* WORK TASK
Only the lines from the one with "Solution: It stays" through the final line below belong in the answer, copied exactly and without pictures.

[Source data]
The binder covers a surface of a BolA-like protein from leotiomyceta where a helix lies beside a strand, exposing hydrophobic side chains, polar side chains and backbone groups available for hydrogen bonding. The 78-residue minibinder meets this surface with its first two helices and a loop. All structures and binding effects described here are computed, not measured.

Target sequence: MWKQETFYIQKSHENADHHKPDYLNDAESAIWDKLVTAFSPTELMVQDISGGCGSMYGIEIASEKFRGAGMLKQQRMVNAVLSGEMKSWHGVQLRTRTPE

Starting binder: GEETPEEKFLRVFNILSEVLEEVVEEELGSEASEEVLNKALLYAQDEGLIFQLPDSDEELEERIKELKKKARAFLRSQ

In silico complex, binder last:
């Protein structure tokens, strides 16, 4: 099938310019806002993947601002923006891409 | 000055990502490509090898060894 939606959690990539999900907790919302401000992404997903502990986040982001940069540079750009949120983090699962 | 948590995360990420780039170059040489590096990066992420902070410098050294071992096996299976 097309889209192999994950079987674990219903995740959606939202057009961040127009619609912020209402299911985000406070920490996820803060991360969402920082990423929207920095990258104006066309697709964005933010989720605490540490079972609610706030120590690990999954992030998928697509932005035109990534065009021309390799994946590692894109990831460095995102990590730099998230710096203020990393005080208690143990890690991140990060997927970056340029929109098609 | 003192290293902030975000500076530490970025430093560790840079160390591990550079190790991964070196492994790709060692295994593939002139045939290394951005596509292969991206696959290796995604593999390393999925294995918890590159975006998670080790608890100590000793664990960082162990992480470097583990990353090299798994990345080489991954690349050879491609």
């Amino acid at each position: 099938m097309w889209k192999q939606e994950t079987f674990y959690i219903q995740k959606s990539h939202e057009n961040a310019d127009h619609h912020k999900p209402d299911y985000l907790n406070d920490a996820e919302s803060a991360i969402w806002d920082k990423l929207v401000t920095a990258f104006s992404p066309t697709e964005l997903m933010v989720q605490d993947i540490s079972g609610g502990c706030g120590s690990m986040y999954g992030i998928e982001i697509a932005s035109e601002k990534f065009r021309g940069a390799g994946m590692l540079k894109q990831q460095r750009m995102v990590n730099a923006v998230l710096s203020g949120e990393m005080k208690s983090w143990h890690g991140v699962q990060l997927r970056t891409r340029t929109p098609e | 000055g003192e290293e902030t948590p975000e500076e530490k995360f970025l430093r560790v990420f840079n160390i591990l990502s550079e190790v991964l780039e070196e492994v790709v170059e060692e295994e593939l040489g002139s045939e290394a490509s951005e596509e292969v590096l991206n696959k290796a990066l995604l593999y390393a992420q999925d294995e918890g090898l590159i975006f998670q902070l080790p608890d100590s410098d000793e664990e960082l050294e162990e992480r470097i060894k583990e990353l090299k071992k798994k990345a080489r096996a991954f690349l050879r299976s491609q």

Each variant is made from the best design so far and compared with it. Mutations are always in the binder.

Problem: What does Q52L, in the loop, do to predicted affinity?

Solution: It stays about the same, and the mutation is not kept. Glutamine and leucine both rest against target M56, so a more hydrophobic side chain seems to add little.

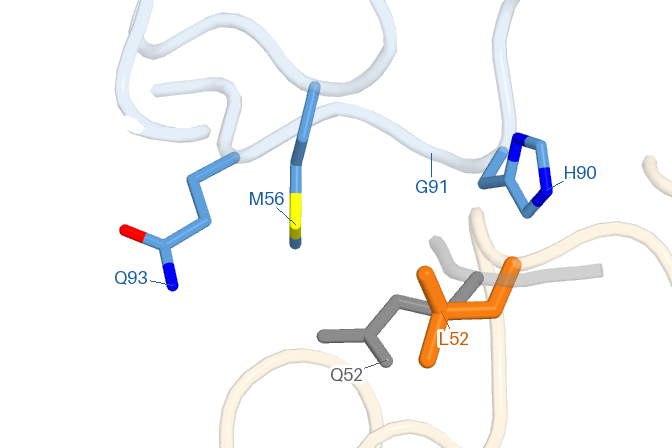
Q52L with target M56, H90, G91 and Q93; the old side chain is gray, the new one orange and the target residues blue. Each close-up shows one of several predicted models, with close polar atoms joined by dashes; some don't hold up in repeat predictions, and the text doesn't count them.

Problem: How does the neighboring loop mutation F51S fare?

* YOUR SOLUTION
Solution: It stays about the same, and the mutation is not kept. Glutamine and leucine both rest against target M56, so a more hydrophobic side chain seems to add little.

Q52L with target M56, H90, G91 and Q93; the old side chain is gray, the new one orange and the target residues blue. Each close-up shows one of several predicted models, with close polar atoms joined by dashes; some don't hold up in repeat predictions, and the text doesn't count them.

Problem: How does the neighboring loop mutation F51S fare?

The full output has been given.